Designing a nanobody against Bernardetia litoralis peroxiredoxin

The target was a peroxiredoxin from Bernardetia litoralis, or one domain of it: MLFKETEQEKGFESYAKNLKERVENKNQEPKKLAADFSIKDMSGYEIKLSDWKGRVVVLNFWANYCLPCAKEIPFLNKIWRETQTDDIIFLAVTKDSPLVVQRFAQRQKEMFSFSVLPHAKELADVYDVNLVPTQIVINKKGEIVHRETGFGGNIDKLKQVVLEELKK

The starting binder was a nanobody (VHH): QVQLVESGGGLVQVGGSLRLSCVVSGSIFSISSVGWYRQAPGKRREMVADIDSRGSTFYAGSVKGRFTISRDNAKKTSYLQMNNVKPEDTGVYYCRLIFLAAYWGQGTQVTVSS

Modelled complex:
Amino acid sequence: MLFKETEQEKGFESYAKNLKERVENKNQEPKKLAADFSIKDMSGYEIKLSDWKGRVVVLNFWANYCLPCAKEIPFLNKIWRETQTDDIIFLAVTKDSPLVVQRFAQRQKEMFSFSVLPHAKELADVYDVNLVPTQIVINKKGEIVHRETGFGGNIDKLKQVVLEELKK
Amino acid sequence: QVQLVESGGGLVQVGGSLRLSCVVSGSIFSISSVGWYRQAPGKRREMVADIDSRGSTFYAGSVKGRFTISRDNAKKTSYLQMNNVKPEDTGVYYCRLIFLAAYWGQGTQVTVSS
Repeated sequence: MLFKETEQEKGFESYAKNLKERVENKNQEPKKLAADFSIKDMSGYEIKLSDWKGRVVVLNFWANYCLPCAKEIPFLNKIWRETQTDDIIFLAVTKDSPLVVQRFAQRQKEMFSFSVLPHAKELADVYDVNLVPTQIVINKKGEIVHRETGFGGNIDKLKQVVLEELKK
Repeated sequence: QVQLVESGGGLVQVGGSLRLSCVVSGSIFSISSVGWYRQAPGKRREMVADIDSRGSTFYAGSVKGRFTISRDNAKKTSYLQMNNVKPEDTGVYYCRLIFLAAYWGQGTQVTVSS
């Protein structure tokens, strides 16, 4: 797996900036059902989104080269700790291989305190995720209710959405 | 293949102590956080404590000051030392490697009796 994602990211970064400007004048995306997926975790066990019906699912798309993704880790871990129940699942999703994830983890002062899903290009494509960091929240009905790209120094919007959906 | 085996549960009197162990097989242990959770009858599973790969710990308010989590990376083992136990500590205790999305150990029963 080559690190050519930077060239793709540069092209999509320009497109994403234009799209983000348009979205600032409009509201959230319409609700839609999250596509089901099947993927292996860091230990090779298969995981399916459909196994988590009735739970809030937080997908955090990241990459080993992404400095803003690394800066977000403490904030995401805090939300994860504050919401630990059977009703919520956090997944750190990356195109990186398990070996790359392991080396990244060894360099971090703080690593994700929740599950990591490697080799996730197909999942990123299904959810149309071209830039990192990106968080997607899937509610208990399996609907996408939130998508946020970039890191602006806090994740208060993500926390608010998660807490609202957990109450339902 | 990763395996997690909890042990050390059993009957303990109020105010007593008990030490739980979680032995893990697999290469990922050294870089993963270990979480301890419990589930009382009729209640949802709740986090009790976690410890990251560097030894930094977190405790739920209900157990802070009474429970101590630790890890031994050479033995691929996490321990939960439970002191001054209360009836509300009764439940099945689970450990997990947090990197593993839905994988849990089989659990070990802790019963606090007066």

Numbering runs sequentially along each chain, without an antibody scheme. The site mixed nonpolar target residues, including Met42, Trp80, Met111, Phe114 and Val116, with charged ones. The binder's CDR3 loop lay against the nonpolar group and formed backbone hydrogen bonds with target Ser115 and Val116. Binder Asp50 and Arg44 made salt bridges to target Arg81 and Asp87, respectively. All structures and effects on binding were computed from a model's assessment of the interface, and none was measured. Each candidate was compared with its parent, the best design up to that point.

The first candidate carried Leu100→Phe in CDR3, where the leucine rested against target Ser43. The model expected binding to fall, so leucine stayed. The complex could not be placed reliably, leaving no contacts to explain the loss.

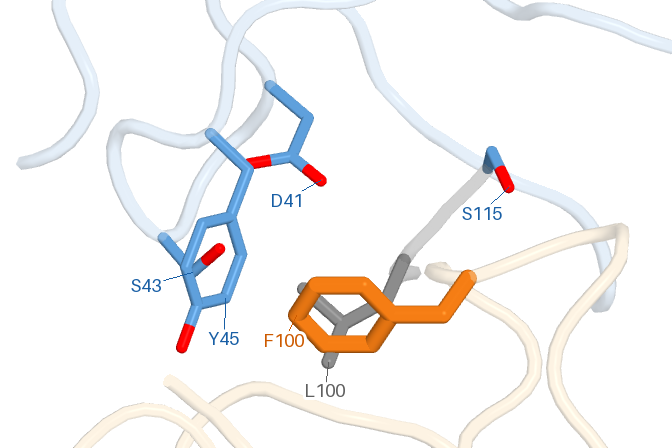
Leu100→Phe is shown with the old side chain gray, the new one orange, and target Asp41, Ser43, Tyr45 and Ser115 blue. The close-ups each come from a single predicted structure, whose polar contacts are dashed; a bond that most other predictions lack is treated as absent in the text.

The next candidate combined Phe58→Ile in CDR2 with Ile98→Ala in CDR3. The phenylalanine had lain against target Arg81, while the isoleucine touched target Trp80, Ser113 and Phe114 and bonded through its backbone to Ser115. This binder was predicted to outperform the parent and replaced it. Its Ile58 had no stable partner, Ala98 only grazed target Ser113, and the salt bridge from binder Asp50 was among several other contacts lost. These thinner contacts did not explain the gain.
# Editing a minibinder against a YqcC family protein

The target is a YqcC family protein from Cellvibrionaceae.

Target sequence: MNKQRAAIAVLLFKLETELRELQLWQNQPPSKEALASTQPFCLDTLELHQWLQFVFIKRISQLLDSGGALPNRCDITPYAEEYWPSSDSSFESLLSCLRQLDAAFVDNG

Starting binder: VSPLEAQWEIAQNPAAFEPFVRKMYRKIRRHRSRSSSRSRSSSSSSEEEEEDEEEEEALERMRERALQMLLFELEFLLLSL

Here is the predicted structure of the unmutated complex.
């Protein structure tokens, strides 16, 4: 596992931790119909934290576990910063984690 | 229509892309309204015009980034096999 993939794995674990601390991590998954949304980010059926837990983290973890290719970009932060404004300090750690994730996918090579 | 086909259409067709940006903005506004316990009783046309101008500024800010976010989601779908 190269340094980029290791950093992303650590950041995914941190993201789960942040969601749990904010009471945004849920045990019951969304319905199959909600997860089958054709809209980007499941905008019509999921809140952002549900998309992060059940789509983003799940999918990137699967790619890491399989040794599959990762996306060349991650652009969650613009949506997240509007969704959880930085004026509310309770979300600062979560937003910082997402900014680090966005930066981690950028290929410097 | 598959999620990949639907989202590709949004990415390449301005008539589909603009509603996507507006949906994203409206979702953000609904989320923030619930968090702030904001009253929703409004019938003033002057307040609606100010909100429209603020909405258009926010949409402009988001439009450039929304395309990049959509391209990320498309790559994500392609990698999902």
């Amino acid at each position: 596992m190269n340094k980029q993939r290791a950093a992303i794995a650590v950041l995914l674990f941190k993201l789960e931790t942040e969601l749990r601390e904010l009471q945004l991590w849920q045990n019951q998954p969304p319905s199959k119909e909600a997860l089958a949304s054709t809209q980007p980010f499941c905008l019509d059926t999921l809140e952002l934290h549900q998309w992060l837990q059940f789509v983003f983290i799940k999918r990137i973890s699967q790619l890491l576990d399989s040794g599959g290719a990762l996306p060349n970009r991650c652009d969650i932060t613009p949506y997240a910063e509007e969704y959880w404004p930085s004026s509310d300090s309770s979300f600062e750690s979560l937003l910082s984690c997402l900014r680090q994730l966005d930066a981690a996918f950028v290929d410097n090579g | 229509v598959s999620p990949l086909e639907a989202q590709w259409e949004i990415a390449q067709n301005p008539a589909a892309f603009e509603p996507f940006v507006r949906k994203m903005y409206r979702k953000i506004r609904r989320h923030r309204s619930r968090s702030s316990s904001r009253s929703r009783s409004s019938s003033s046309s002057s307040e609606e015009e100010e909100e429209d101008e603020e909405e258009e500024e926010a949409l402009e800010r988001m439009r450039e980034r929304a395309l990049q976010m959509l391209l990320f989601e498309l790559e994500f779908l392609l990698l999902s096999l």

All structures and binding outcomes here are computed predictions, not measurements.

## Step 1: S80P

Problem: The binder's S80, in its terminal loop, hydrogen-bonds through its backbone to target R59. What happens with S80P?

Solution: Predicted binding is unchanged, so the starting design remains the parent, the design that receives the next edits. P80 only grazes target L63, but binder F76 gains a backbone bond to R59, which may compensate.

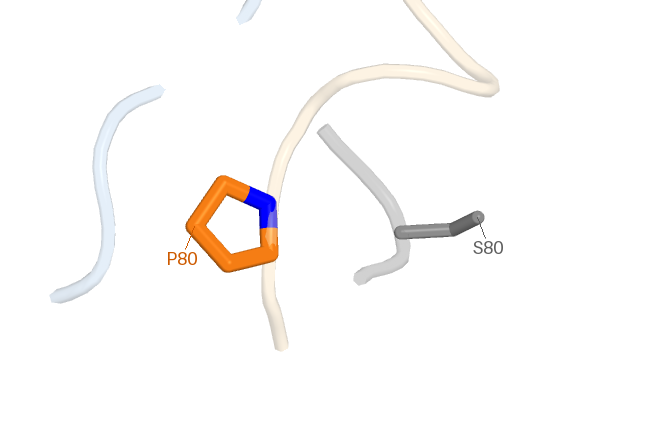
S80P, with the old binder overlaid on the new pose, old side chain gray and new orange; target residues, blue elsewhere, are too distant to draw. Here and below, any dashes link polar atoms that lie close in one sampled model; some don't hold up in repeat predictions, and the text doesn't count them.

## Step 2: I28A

= = =

TO DO:
Pick out every line above that holds the word "YqcC" and copy it.

EXERCISE ANSWER:
# Editing a minibinder against a YqcC family protein
The target is a YqcC family protein from Cellvibrionaceae.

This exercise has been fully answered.